There are a lot of civilian shooting schools that are competiting for your dollar and they have to market something to get peoples’ attention.
I used to shoot IPSC and we would actually measure the time between shots including a mag change. Basically the golden rule was 2 seconds between shots with a reload in between. The key was NEVER shoot your gun dry - i.e. never shoot the slide lock. Always do the reload with a round in the chamber.
In a spontanious shooting, which is where you are basically “shooting bacK”, drop the mag and forget about it. There is a saying by a training school called “Wik…” something that says “train for the probable not the possible” and I couldn’t agree with that more for the average person who dosen’t train all the time.
As a patrol officer, when would you be in a situation where you need to burn through all the magazines you have? I’d imagine you have bigger problems than just “crap, I ran out of ammo”, such as “crap, I’m facing a friggin rock monster!” or “crap, ZOMBIES!”
I happens rather very infrequenty the only two that I can think of off hand was the School Resouce Officer at Columbine and a cop near me who did it in a shootout with real legit car jackers (most car jackings are a business disptute the crack buyer loaned his car to the dealer) but that was over 12 years ago.
[quote=SFGOON;1661988]The first guy strikes me as a bit of a douche - who can reload that fast yet still needs to use a sight to aim?
Second guy is amazing and defies description.[/quote]
The guy you’re trashtalking is Travis Tomasie who shoots for the US Army team… AKA the US Handgun Nationals Limited Division Champion and the Standard Division World Champion. Limited and Standard are two names for essentially the same thing. Regular Semi-automatic pistols, No compensators, or red-dot sights. He doesn’t “need a sight to aim”. He just knows that red-dot sights are faster than iron sights… Not by much, but they are.
I shot the Florida Open this year with Travis and he’s ridiculously fast. Jerry Miculek is also an incredible shooter, but when he shoots 3gun he uses an “Open Class” pistol JUST LIKE TRAVIS.
I always taught (former shooting instructor for the IDF) to use discretion, naturally if you’re running, and somehow ran out of ammo, drop that shit and keep shooting. If you’re behind a window returning fire and your mag runs out, and you have time for it, stick it in a pocket or between straps and return fire. most important thing is to renew fire, FAST!
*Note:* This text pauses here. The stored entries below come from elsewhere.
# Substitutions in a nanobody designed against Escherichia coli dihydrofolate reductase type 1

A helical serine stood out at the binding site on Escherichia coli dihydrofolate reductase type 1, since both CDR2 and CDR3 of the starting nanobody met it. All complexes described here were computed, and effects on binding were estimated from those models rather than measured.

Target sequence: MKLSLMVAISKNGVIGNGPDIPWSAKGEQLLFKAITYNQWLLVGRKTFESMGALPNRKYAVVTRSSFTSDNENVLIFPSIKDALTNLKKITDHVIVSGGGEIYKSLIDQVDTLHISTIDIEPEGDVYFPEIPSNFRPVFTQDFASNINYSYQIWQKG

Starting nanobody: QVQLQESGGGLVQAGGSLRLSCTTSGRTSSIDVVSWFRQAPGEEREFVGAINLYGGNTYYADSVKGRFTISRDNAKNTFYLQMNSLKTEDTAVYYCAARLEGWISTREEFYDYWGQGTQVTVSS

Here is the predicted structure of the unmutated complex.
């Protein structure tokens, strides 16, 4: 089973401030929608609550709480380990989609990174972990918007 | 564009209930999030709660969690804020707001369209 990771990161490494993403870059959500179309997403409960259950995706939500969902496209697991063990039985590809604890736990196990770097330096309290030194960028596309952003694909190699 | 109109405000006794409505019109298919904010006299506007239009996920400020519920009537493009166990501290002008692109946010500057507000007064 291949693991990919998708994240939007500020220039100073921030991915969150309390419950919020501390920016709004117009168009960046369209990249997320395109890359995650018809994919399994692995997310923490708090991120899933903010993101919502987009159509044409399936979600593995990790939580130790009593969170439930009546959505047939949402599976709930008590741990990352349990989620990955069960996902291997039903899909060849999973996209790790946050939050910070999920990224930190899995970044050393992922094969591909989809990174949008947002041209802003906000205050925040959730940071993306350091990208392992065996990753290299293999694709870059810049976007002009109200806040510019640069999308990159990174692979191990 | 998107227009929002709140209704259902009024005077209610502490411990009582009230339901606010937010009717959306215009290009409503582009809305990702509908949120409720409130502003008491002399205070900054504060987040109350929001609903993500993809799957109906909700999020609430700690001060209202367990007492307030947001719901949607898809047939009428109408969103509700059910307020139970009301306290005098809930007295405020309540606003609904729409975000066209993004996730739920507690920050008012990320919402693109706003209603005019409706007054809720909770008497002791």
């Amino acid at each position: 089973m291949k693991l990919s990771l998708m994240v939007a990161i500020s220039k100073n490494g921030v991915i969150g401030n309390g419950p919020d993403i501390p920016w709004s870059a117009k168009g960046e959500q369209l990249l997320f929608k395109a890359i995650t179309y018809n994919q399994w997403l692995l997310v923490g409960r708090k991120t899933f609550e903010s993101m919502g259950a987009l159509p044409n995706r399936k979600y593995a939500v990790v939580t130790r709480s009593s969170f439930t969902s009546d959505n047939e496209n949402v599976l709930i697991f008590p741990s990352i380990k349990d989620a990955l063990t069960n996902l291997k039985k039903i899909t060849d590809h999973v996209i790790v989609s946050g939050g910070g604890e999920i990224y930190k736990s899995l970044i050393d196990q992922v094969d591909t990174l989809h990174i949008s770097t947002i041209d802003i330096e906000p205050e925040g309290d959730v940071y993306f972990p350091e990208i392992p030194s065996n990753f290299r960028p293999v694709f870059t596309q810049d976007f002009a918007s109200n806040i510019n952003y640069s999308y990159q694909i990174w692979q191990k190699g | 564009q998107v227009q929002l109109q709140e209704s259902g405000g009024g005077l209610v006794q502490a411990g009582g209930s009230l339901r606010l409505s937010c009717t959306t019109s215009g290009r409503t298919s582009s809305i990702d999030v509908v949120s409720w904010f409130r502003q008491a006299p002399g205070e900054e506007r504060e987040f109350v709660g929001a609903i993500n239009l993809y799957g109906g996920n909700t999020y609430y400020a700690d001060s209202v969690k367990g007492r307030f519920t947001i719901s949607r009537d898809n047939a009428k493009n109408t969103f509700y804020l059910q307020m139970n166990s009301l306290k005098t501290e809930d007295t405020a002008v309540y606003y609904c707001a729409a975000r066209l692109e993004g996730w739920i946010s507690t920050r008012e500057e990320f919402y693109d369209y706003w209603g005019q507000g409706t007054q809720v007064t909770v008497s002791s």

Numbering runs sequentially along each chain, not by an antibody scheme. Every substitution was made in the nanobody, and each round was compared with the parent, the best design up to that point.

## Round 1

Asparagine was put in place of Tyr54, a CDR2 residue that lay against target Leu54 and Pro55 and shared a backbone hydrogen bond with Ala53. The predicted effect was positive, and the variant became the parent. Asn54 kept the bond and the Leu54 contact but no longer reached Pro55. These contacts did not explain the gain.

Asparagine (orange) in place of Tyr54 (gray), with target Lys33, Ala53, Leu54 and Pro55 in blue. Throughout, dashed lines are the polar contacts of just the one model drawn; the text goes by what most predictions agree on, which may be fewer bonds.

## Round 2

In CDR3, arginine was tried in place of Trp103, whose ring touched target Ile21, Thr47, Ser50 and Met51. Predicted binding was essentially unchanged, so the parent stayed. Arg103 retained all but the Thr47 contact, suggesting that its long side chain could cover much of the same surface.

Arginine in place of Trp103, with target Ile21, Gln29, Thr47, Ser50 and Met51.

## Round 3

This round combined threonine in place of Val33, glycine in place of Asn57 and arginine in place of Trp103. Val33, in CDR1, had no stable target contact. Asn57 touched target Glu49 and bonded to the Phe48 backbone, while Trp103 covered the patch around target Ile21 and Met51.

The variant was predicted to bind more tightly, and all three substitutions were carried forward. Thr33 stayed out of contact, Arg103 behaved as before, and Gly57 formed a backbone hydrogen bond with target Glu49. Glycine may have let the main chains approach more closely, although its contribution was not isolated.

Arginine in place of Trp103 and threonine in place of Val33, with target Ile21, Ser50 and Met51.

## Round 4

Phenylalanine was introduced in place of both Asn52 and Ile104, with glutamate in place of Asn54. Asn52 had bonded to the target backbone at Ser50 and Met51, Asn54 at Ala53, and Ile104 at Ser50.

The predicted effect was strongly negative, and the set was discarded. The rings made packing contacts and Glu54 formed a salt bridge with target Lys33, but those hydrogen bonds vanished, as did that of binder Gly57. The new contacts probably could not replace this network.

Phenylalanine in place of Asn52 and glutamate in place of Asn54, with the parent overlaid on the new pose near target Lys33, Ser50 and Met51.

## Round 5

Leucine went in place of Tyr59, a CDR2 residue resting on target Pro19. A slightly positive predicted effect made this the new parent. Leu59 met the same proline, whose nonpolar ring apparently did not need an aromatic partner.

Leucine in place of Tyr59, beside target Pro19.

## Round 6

As for reloads, I think it was 4 seconds as a bar for basic, and then hopefully they shave that time down with more experience. that’s with a used, old M-16, not a competition handgun.
The pros can have a new mag loaded and a shot off before the spent mag hits the ground. I think anything faster than the 2 second range is to the point of diminishing returns.
I just did a snap cap reload drill with my 7-shot .357 and a speedloader (not a moon clip like Jerry…) Best I could manage was 4 seconds or so. Jerry could have put 18 rounds into me in that time.
Last time I was at the range I could reload my revolver faster than Sam Browning could reload his Hi-power. That must count for something, right?